[Recorded data]
* * *
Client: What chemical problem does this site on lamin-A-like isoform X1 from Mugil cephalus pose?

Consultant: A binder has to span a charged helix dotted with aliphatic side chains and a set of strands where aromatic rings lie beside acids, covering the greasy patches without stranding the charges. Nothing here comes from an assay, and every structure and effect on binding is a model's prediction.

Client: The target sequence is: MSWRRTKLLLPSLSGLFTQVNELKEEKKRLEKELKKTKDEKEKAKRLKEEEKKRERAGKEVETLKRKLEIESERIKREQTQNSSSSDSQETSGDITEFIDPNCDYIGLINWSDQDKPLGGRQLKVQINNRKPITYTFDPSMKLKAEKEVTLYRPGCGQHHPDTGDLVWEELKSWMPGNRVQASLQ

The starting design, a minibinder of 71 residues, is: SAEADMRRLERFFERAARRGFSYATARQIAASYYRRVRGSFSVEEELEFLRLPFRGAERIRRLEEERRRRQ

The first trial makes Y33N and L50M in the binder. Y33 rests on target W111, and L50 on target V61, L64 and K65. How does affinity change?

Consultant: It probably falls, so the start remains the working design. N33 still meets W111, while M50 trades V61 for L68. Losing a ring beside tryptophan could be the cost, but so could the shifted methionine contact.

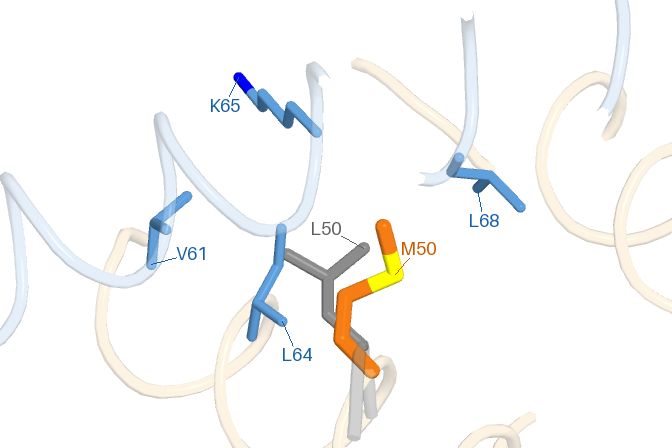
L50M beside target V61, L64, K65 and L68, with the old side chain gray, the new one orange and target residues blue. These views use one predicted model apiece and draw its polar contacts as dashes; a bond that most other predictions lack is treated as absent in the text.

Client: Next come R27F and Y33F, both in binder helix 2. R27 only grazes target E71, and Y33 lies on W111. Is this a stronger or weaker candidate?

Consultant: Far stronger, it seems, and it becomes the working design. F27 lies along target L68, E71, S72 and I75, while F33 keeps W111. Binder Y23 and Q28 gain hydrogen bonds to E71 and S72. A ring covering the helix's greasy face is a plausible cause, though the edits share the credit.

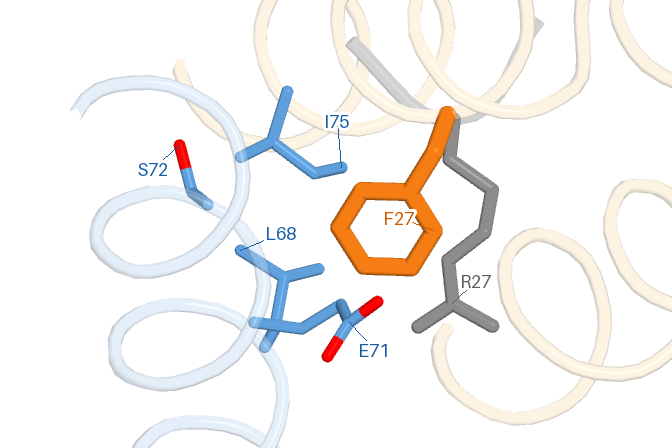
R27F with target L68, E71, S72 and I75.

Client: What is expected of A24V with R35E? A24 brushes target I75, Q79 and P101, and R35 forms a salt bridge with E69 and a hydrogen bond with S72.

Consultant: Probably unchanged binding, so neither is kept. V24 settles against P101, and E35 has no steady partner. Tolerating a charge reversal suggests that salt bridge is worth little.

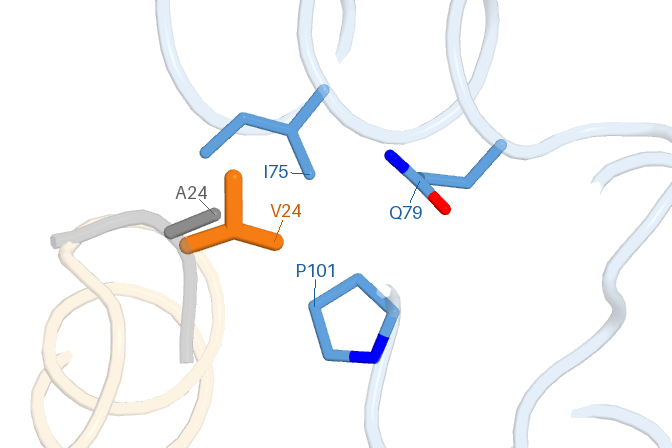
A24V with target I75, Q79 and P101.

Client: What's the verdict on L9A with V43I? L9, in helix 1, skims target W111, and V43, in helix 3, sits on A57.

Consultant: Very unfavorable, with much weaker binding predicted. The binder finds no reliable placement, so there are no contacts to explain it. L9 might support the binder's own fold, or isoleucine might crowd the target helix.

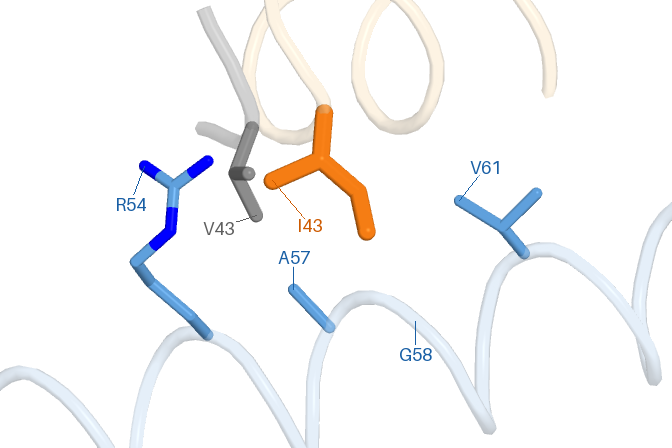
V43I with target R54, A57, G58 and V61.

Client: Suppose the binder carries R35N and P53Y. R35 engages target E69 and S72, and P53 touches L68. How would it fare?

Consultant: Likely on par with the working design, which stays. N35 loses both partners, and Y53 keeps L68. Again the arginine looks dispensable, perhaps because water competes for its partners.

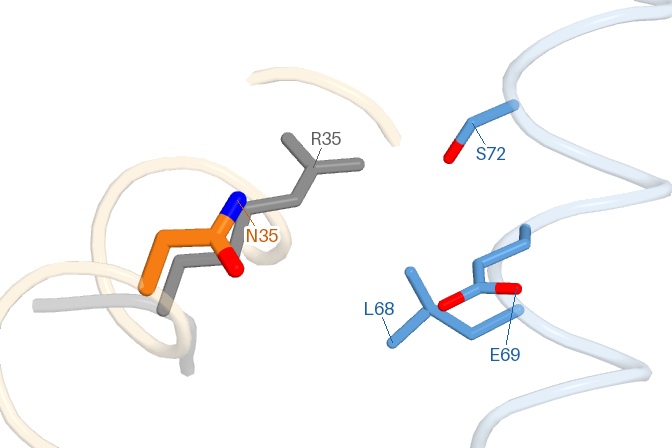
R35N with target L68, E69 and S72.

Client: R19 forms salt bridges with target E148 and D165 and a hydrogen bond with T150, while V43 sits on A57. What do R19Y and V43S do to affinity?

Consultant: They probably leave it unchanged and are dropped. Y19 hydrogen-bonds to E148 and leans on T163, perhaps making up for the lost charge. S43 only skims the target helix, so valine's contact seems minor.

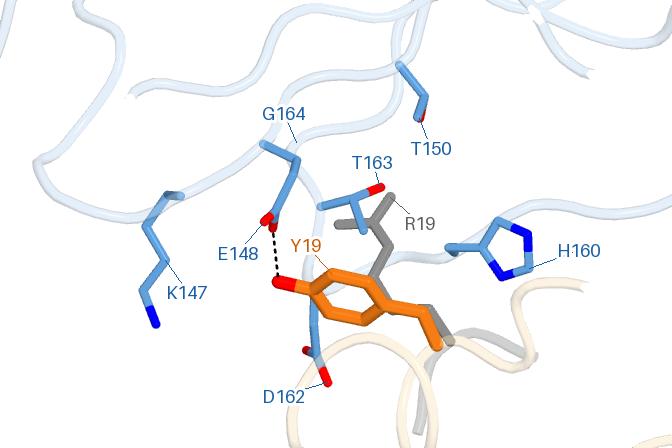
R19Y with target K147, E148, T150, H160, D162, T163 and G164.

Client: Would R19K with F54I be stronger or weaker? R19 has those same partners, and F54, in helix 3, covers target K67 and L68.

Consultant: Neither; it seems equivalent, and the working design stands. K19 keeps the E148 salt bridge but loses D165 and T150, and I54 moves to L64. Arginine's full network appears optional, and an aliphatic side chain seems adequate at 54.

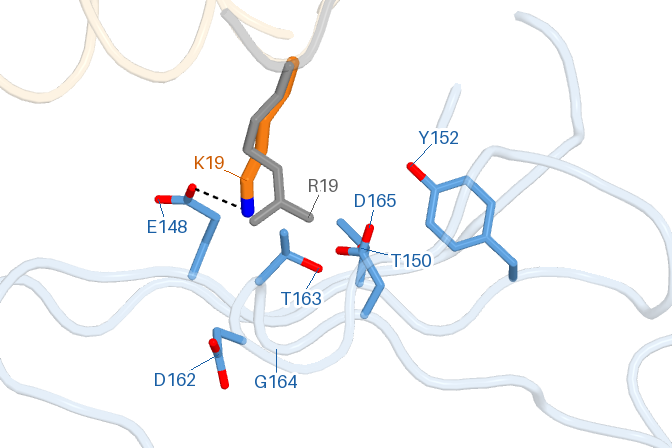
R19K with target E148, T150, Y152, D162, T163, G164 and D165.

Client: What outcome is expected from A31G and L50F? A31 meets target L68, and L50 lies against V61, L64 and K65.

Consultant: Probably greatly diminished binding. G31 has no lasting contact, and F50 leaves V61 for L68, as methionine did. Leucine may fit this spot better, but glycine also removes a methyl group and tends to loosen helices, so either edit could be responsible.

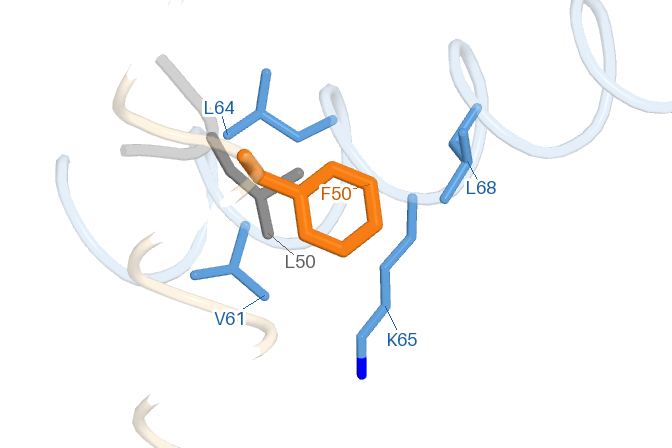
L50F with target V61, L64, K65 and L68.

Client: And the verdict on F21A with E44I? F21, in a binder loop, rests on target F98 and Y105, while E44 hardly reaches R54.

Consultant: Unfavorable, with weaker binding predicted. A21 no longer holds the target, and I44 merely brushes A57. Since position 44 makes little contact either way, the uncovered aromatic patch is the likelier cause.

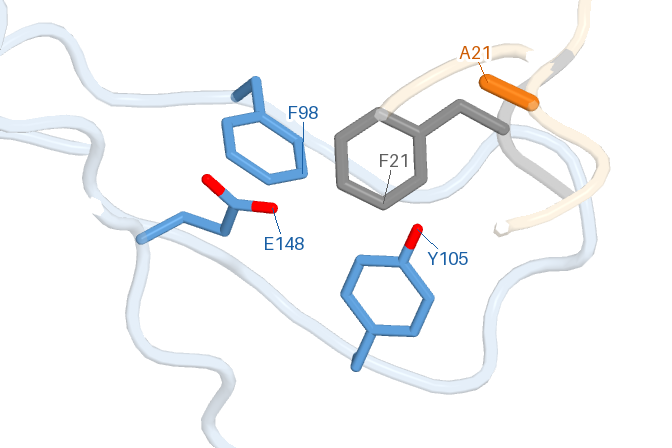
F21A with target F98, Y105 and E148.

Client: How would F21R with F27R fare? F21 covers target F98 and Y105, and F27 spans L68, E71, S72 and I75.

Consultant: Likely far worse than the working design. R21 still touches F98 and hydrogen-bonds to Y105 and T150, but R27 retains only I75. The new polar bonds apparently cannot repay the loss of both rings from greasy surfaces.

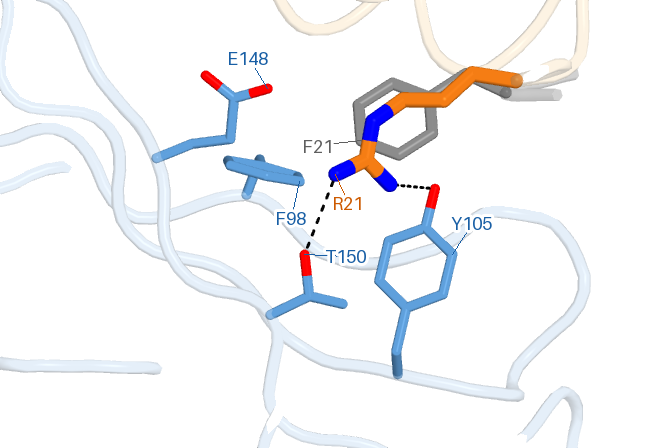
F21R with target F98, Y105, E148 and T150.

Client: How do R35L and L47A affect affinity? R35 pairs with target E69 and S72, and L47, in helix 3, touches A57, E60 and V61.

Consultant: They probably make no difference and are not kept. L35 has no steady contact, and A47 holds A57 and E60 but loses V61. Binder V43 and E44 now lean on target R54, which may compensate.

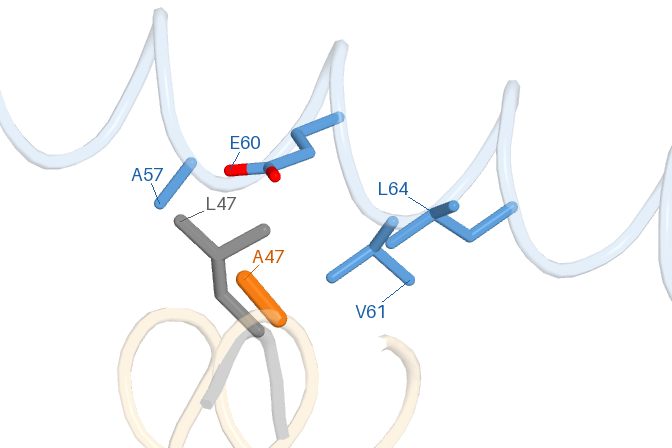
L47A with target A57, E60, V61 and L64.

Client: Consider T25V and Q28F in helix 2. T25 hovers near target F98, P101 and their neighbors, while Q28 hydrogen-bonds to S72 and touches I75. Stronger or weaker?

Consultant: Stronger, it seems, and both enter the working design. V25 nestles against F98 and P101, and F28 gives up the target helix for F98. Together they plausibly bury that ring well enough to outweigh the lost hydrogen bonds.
* * *
[What this task involves] Wherever the word "does" shows up in the material, copy the line it is on.

[Task result]
Client: What chemical problem does this site on lamin-A-like isoform X1 from Mugil cephalus pose?
The first trial makes Y33N and L50M in the binder. Y33 rests on target W111, and L50 on target V61, L64 and K65. How does affinity change?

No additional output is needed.